Assignment —
The output should be exactly the lines from the one containing "How does the" through the last line of the records, and only those.

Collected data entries
★ ★ ★ ★ ★

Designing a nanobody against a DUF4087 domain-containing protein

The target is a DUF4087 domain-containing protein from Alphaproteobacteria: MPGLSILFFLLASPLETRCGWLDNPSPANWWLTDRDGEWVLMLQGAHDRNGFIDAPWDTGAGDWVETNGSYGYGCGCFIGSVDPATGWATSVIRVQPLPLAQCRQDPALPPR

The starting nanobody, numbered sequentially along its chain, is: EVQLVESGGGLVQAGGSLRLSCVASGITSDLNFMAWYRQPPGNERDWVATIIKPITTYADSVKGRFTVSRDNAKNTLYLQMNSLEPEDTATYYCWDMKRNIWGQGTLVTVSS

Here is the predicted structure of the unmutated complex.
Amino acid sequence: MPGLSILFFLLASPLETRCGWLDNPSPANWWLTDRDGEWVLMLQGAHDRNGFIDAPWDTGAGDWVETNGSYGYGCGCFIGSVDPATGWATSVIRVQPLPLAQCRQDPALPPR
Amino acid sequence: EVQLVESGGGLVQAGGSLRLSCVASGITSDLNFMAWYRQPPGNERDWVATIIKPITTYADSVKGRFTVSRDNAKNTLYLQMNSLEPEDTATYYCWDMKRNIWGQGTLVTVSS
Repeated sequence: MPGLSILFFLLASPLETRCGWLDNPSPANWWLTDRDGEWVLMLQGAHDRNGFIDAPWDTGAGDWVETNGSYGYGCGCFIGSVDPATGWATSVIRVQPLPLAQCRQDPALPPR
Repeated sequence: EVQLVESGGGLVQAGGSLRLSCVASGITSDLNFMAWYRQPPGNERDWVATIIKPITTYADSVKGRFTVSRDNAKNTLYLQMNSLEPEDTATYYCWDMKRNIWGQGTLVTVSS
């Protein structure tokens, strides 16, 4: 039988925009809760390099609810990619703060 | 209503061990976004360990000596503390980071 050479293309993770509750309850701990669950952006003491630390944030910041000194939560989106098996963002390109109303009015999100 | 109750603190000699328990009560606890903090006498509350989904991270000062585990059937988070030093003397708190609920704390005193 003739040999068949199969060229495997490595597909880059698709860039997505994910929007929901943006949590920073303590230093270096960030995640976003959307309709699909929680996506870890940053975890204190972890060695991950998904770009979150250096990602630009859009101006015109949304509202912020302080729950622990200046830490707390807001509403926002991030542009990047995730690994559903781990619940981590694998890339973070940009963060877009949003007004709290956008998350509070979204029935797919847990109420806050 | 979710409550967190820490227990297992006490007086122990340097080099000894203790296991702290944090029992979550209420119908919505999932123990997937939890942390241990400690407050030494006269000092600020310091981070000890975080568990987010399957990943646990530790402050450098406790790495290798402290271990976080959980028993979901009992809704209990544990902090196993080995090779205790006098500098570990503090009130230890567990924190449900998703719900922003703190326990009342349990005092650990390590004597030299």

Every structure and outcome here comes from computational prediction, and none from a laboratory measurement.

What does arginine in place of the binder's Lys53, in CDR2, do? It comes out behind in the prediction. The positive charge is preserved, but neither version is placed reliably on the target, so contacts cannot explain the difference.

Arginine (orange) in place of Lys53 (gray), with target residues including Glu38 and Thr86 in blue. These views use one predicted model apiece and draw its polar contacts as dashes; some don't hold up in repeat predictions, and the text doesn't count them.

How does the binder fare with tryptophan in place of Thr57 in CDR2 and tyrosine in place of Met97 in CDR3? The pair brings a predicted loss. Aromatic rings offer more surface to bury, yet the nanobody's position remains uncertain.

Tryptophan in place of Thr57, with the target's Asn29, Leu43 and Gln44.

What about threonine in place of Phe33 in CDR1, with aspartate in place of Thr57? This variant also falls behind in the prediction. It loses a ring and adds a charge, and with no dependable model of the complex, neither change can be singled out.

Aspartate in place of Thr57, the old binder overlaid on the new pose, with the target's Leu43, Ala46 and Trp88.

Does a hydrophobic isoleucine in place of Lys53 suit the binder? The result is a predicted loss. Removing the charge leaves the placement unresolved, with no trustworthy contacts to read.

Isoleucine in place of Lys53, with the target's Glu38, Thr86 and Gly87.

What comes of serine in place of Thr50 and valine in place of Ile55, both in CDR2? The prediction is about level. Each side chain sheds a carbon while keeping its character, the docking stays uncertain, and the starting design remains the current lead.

★ ★ ★ ★ ★

Your solution —
How does the binder fare with tryptophan in place of Thr57 in CDR2 and tyrosine in place of Met97 in CDR3? The pair brings a predicted loss. Aromatic rings offer more surface to bury, yet the nanobody's position remains uncertain.

Tryptophan in place of Thr57, with the target's Asn29, Leu43 and Gln44.

What about threonine in place of Phe33 in CDR1, with aspartate in place of Thr57? This variant also falls behind in the prediction. It loses a ring and adds a charge, and with no dependable model of the complex, neither change can be singled out.

Aspartate in place of Thr57, the old binder overlaid on the new pose, with the target's Leu43, Ala46 and Trp88.

Does a hydrophobic isoleucine in place of Lys53 suit the binder? The result is a predicted loss. Removing the charge leaves the placement unresolved, with no trustworthy contacts to read.

Isoleucine in place of Lys53, with the target's Glu38, Thr86 and Gly87.

What comes of serine in place of Thr50 and valine in place of Ile55, both in CDR2? The prediction is about level. Each side chain sheds a carbon while keeping its character, the docking stays uncertain, and the starting design remains the current lead.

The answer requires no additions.